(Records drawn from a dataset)
++++++++
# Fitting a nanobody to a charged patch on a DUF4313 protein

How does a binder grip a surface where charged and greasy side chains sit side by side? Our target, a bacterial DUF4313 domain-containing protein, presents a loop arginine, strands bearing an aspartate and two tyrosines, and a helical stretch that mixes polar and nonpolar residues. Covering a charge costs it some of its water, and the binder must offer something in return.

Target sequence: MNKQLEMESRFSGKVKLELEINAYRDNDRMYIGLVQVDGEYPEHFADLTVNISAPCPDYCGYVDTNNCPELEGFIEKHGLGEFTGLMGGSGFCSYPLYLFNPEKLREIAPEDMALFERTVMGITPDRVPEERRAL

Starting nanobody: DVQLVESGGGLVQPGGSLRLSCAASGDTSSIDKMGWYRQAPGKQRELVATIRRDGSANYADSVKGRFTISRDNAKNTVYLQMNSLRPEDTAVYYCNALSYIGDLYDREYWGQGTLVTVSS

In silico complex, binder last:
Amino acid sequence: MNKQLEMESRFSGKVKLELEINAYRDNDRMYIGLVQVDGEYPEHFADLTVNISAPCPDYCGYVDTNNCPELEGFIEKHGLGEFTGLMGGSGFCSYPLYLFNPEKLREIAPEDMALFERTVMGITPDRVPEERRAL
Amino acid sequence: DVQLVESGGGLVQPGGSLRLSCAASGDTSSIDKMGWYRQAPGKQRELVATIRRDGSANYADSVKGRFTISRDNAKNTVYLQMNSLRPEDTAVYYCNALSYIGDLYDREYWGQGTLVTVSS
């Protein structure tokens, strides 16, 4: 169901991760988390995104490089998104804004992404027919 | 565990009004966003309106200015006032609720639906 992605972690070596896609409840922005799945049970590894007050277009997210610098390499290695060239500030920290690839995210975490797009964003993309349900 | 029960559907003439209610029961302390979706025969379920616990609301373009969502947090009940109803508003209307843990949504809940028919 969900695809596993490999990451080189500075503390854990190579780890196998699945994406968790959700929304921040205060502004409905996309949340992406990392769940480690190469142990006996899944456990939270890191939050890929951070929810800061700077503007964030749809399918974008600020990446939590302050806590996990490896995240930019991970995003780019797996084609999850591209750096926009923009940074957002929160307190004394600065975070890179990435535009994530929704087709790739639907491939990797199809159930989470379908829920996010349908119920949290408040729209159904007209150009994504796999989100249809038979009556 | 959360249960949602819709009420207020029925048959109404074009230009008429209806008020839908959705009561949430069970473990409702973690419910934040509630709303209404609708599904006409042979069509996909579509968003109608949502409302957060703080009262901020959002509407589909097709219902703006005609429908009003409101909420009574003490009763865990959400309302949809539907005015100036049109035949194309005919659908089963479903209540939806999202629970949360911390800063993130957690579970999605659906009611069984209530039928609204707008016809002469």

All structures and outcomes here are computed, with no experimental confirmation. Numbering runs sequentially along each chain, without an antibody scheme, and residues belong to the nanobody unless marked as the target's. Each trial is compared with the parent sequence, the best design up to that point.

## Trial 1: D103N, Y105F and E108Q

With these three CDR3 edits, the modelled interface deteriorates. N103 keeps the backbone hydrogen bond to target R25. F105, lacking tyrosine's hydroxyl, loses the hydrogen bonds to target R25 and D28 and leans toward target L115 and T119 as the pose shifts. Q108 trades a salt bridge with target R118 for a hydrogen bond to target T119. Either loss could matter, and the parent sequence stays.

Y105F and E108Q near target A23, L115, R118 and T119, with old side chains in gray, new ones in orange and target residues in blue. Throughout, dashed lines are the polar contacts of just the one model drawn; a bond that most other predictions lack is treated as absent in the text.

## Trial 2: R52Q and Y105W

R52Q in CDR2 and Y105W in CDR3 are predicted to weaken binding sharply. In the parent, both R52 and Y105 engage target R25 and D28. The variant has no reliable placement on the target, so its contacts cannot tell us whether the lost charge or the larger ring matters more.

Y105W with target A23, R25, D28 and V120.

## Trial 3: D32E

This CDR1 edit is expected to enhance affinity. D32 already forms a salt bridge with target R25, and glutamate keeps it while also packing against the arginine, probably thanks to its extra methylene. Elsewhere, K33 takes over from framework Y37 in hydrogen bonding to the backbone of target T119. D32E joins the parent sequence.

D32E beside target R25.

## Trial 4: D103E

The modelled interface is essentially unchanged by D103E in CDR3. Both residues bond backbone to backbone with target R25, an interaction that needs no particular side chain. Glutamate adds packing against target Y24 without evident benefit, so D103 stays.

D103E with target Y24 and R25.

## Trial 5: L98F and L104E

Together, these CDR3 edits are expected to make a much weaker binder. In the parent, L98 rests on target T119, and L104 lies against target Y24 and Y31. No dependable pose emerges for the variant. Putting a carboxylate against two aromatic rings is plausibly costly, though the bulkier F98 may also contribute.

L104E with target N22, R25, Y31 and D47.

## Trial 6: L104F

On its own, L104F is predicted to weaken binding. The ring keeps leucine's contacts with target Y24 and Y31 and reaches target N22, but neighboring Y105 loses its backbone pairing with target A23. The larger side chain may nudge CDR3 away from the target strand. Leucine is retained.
++++++++
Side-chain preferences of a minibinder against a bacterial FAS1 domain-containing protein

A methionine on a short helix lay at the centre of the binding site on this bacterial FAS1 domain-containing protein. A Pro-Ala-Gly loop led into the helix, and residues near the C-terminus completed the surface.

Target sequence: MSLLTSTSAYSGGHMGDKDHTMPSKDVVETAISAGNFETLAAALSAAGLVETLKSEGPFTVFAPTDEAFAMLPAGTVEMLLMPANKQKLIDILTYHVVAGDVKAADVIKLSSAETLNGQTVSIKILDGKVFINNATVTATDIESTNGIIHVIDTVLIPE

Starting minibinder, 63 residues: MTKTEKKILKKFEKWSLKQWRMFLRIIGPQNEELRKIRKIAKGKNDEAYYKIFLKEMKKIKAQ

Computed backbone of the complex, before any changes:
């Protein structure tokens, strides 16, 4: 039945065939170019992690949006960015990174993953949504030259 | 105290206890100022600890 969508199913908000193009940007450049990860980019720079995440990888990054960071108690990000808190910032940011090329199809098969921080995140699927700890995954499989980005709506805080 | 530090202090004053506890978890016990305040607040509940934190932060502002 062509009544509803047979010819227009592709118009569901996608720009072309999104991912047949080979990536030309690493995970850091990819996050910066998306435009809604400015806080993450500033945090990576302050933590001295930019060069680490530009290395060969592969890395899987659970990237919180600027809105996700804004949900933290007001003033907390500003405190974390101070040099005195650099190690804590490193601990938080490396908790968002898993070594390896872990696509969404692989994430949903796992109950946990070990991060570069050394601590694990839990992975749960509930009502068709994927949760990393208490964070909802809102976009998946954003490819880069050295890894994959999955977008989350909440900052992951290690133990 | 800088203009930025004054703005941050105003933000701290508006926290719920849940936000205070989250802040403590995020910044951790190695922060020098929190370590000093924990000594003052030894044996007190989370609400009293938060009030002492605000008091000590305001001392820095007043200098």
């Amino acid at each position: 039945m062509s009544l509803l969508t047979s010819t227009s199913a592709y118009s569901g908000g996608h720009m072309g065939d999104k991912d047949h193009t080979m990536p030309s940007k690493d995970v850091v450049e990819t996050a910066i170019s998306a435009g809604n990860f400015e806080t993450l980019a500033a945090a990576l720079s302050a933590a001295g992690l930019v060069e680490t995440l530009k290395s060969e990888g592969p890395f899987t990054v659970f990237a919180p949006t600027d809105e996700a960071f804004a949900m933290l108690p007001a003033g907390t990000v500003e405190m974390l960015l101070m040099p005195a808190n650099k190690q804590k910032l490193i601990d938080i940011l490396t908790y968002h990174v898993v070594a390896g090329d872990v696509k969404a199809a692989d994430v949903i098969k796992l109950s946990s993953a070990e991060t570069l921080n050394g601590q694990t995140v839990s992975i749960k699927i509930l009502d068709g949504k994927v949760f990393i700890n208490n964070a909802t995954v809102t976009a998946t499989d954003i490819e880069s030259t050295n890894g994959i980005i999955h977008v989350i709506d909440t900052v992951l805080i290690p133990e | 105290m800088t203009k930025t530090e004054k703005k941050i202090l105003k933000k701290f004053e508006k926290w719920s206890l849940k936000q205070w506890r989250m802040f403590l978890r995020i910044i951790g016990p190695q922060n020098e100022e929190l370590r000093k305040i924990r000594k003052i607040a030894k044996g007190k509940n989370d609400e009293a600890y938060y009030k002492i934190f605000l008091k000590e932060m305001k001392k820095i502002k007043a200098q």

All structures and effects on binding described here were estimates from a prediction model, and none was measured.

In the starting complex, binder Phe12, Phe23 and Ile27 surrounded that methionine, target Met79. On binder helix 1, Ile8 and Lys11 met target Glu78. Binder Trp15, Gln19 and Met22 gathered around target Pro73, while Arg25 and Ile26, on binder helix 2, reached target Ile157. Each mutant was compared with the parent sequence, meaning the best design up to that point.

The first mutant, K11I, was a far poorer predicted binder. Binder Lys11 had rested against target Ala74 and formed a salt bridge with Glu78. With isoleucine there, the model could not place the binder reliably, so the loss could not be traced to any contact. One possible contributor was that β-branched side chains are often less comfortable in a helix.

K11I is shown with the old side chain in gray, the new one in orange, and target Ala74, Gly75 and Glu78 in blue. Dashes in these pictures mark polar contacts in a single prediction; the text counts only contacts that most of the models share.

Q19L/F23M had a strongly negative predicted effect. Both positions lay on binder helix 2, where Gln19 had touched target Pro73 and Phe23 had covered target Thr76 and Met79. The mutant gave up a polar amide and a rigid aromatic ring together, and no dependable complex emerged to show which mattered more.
++++++++
> What you have to do
Within the records above, determine how many lines contain the word "near". Respond with that number and no other text.

> The answer
2